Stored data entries
-- Opening Marker --

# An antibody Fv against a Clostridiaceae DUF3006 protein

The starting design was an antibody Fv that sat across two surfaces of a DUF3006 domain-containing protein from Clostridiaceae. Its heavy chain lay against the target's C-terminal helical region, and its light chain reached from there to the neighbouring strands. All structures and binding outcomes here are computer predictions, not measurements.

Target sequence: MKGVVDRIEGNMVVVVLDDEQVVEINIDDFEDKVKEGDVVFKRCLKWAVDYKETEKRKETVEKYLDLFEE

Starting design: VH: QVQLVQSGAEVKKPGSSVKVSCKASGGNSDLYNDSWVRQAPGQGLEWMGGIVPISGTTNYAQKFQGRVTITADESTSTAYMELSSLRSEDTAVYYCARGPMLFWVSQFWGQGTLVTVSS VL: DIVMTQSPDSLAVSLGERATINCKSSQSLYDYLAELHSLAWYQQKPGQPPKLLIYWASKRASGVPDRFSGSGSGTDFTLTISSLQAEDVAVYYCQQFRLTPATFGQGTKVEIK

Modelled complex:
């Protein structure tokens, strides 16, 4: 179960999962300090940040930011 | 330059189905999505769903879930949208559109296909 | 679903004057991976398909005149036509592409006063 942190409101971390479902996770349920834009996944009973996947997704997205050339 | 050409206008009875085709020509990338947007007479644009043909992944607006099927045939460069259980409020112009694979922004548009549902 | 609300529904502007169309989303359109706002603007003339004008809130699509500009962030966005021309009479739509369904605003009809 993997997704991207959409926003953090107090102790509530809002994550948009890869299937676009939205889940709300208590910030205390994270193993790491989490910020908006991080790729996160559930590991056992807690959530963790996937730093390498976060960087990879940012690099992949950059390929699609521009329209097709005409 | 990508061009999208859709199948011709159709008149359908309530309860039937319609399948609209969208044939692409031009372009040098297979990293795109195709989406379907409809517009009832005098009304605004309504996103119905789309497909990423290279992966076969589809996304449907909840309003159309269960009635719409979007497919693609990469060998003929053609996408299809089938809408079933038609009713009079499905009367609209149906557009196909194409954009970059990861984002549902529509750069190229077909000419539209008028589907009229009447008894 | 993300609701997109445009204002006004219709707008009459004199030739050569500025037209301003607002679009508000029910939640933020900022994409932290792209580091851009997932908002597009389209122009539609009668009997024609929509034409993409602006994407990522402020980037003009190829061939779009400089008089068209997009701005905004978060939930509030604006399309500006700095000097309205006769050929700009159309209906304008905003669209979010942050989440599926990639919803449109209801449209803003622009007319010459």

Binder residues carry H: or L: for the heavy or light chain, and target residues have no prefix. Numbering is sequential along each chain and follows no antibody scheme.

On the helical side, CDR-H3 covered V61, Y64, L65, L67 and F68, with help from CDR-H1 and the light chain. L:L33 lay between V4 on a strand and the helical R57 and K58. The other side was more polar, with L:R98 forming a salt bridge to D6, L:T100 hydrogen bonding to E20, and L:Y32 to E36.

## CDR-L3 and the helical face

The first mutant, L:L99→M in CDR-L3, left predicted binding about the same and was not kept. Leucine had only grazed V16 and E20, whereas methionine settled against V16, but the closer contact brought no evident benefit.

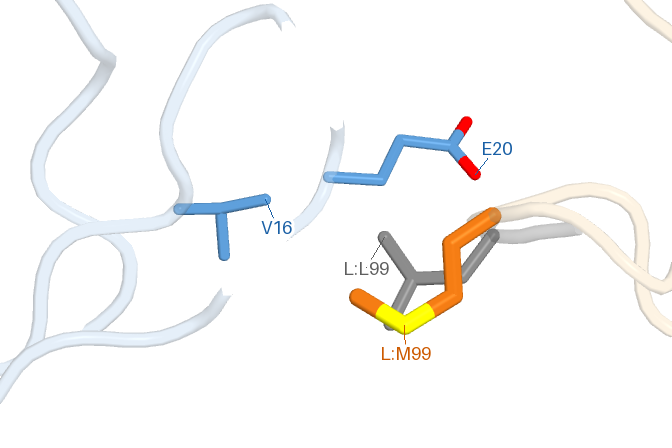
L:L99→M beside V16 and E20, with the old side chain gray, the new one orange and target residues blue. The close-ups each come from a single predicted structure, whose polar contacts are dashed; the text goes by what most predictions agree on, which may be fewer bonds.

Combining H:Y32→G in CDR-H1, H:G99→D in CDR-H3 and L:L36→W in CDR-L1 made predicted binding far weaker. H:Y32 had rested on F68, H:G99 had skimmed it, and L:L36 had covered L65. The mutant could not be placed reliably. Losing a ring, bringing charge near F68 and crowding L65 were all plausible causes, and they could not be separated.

-- Closing Marker --

» What the task asks
Leaving the pictures aside, copy exactly and only the lines from the one holding "On the helical" through the final line of the data, both ends kept.

» Exercise output
On the helical side, CDR-H3 covered V61, Y64, L65, L67 and F68, with help from CDR-H1 and the light chain. L:L33 lay between V4 on a strand and the helical R57 and K58. The other side was more polar, with L:R98 forming a salt bridge to D6, L:T100 hydrogen bonding to E20, and L:Y32 to E36.

## CDR-L3 and the helical face

The first mutant, L:L99→M in CDR-L3, left predicted binding about the same and was not kept. Leucine had only grazed V16 and E20, whereas methionine settled against V16, but the closer contact brought no evident benefit.

L:L99→M beside V16 and E20, with the old side chain gray, the new one orange and target residues blue. The close-ups each come from a single predicted structure, whose polar contacts are dashed; the text goes by what most predictions agree on, which may be fewer bonds.

Combining H:Y32→G in CDR-H1, H:G99→D in CDR-H3 and L:L36→W in CDR-L1 made predicted binding far weaker. H:Y32 had rested on F68, H:G99 had skimmed it, and L:L36 had covered L65. The mutant could not be placed reliably. Losing a ring, bringing charge near F68 and crowding L65 were all plausible causes, and they could not be separated.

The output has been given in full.